The footage we saw dealt with an Afghanistan vet, a Green Beret who lost a hand when his weapon backfired, and his journey to a sports camp for disabled vets. it seems like typical Greenwald-factory stuff––sufficiently engaging and sure to infuriate both those prone to anti-war outrage and those who resent the mere existence of propaganda, but graded as cinema, relatively artless. That something like this is pefectly content to be infotainment rather than art is all the more reason to give a closer think to Miller’s pre-screening statement.

More intellectually provocative but also crippled a bit by a lack of distinctive style is David M. Edwards’ Sprawling From Grace; Driven to Madness.  The feature-length doc revolves around the notion that “car culture in the US is a near disaster.” Through a melange of talking head interviews and cleverly used found footage, Edwards traces the roots of our current energy crisis to the development of the suburb, deflates the promise of every conceivable source of alternative energy or the very hope of energy independence.

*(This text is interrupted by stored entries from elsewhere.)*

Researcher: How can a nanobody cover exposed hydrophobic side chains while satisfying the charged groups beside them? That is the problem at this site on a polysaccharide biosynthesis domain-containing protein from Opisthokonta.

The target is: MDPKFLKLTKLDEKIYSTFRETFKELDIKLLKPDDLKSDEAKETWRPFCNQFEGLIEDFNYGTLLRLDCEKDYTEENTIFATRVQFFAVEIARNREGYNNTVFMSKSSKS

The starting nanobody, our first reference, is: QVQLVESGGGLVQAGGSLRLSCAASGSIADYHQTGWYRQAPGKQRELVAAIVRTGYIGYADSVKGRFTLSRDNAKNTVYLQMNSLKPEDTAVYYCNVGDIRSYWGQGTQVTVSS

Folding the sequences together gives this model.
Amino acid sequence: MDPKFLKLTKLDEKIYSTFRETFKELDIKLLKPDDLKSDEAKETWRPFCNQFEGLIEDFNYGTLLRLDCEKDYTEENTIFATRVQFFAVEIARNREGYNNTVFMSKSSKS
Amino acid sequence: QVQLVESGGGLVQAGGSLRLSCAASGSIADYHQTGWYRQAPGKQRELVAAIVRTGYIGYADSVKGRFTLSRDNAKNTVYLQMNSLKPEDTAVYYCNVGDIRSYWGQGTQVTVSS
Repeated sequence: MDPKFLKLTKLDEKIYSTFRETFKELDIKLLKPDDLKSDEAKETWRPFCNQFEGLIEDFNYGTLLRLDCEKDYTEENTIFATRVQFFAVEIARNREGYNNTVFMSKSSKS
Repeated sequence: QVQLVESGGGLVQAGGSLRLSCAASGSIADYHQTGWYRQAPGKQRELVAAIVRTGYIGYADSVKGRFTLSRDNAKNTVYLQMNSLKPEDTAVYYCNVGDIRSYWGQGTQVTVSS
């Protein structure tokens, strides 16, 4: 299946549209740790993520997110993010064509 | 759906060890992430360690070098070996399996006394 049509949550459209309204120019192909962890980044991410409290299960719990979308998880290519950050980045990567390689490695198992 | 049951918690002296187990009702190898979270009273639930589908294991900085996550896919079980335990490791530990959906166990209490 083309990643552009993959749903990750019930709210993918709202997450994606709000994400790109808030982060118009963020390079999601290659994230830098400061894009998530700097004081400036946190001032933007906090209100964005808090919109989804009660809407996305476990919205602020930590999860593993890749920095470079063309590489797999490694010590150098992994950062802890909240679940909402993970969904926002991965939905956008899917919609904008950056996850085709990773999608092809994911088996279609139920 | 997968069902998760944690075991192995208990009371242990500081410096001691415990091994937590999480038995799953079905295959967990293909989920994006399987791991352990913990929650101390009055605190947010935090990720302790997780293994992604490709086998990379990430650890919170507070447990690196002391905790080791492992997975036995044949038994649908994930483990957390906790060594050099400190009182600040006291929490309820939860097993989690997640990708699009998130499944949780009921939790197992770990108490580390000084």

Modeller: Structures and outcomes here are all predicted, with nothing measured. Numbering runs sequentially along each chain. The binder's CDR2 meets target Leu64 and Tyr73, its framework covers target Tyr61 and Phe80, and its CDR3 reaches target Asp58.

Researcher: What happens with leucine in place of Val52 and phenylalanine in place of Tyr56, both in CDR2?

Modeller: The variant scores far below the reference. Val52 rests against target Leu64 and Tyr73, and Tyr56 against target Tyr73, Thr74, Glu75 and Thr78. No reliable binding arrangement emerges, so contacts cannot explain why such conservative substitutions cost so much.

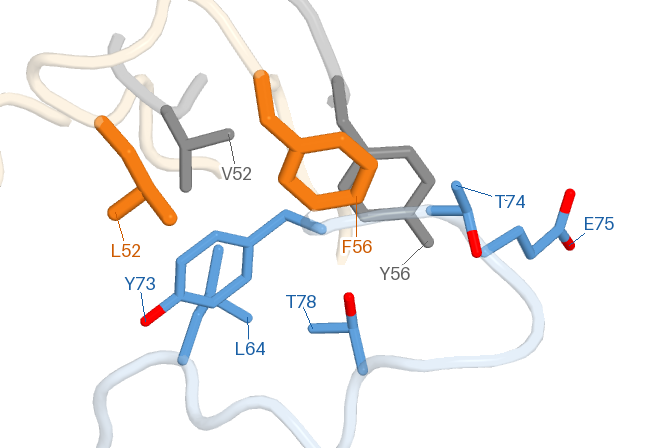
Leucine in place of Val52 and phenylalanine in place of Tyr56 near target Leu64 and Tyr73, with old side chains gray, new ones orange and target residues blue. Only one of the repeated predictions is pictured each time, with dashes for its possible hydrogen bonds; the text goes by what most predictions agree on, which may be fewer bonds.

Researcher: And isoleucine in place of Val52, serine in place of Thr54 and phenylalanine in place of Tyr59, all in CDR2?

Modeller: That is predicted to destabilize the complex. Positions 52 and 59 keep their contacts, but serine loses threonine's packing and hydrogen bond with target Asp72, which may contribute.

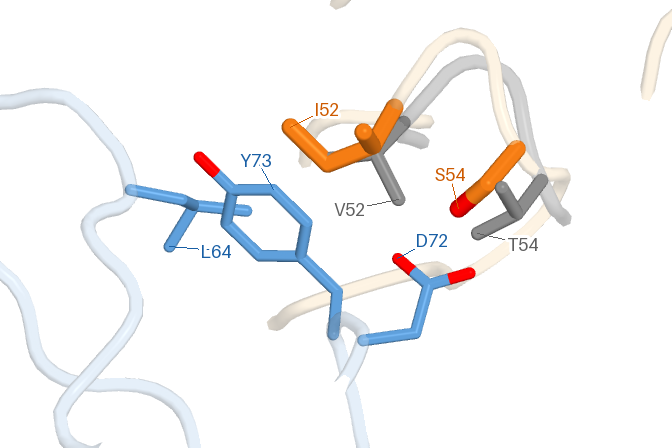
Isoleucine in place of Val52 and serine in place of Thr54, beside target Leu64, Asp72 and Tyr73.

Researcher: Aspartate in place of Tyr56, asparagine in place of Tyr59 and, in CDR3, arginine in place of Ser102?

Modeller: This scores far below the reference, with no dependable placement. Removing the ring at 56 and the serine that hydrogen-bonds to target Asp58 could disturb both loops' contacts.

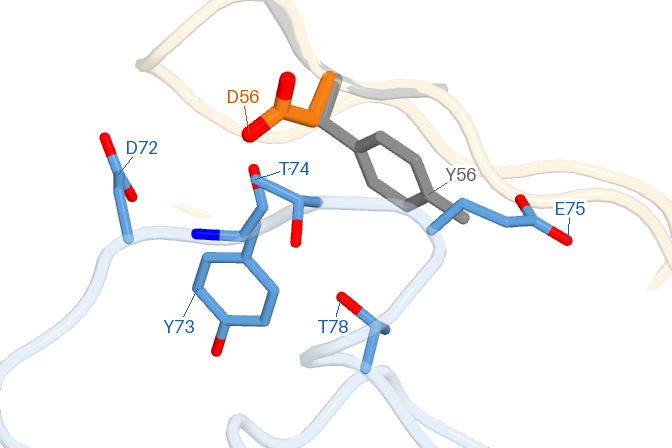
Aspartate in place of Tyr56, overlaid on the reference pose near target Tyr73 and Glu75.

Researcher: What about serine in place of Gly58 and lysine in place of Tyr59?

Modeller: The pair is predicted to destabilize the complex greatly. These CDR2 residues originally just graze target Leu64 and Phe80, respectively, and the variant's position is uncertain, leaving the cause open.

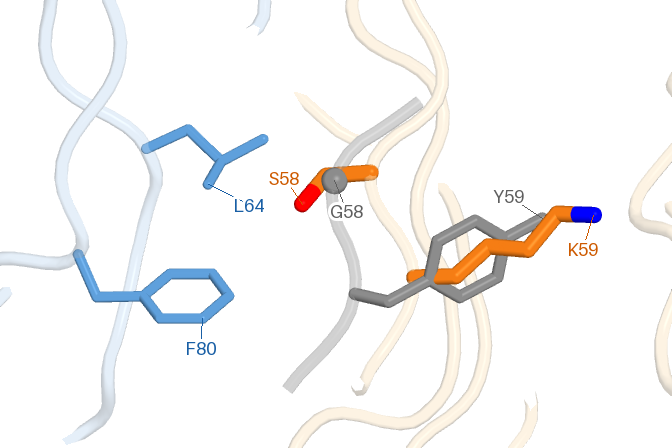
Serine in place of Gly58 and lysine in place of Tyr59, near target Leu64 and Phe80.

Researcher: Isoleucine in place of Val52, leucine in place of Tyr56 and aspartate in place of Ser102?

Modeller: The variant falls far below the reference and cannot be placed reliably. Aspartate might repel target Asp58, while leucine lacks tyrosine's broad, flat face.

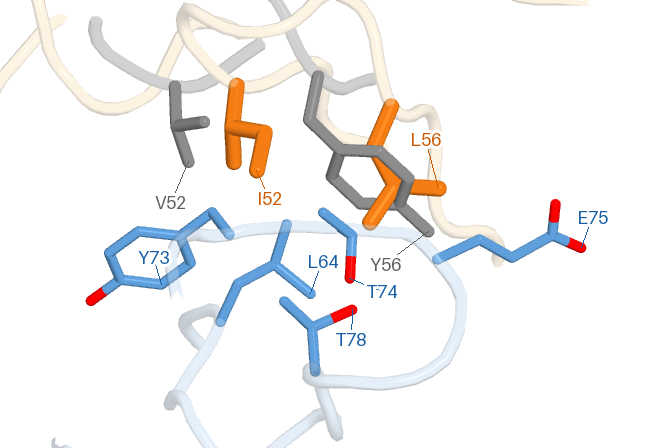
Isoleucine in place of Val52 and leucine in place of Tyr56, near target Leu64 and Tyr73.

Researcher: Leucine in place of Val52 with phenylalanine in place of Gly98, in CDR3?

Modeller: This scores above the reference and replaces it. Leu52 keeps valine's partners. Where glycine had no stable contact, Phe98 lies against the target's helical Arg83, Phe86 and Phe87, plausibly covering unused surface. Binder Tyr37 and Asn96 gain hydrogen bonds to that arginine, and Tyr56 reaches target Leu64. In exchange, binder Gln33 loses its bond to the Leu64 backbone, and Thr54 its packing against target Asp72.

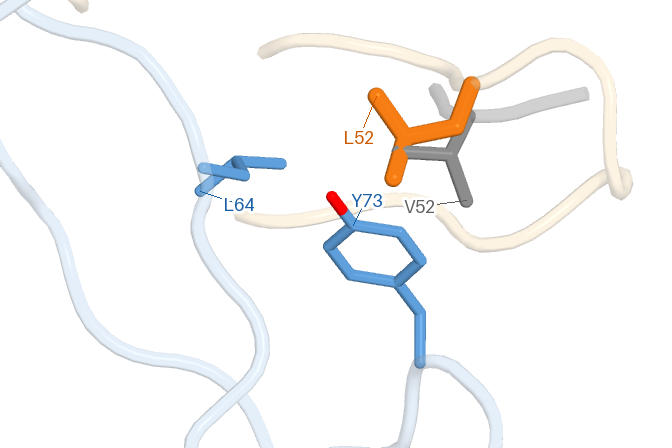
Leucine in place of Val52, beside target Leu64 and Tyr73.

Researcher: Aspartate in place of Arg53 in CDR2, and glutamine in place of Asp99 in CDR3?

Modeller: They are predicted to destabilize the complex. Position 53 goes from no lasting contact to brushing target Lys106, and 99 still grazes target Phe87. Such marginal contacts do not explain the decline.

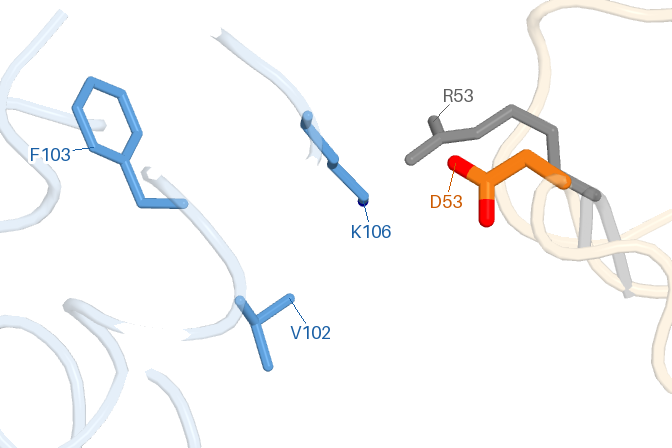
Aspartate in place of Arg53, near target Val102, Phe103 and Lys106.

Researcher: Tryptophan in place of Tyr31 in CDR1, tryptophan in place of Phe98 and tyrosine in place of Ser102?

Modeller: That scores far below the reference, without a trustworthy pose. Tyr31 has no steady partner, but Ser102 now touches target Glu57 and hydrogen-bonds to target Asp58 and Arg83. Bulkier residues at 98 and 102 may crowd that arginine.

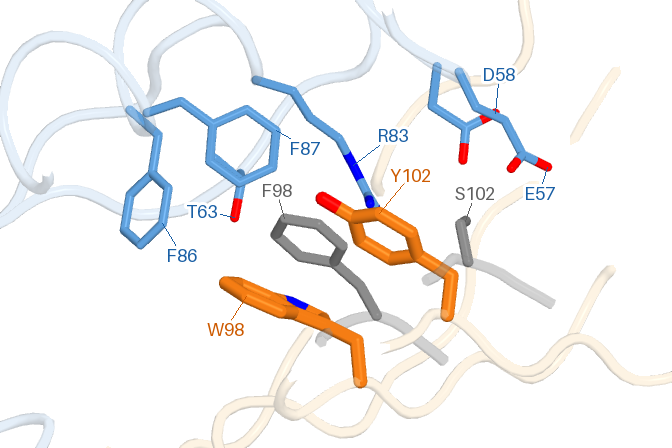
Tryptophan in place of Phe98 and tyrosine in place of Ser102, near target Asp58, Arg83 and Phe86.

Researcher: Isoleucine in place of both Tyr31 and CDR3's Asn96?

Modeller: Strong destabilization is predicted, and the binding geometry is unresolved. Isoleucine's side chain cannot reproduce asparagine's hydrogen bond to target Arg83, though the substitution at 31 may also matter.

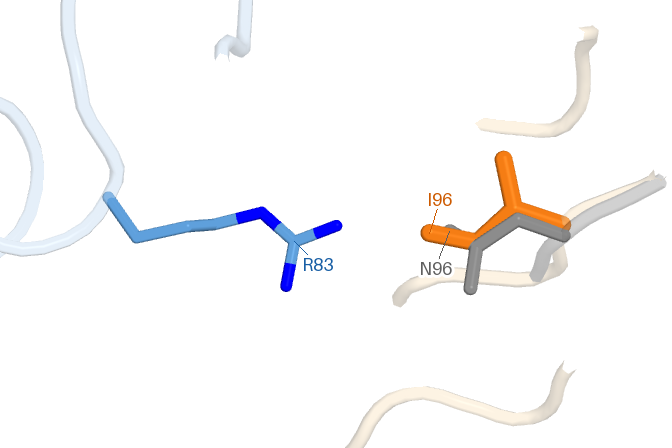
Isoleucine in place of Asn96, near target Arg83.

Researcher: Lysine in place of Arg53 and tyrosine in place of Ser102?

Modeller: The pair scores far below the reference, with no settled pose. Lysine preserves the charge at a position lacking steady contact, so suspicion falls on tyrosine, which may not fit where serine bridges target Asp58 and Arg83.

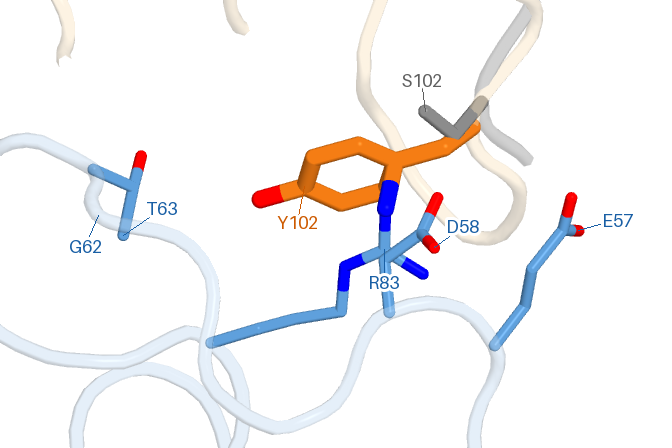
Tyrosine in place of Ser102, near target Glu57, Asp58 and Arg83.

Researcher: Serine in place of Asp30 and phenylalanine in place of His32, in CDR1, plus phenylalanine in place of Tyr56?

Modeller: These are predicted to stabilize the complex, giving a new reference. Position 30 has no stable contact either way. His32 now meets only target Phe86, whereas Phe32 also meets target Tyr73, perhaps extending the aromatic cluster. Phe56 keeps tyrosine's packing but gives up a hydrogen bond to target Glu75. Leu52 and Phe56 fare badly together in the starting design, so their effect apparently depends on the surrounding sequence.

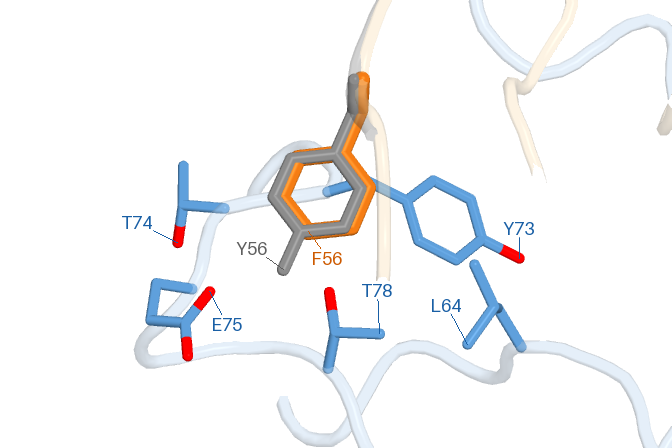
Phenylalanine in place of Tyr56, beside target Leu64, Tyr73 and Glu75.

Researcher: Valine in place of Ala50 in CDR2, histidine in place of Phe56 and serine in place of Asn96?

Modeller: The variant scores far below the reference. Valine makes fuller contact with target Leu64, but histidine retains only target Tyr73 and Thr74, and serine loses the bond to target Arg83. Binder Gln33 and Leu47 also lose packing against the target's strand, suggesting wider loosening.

Not to fall back on the easy pullquote, but Sprawling sprawls a bit too much; its long making of its case seems to go in circles, and the conclusion––more or less, “We better turn into a walking society, like, right now, or we’re fucked”––leaves something to be desired. Still, the film’s very darkness, its unwillingness to offer pat answers, is refreshing, and it impressively hammers home a critique of limousine liberalism by proving that pacifist ideology is fundamentally incompatible with the largeness with which American society has chosen to live.

A side note: I’ve now seen two films in 24 hours featuring ample modern-day footage of Michael Dukakis (the other film is Boogie Man: The Lee Atwater Story, which I’ll cover in my next post), who has aged into a doppelganger of Robert Forster. Anybody want to start fantasy casting the key players in the presidential elections of the past 20 years? No fair to fall back on John Travolta as Clinton or anybody from the cast of W.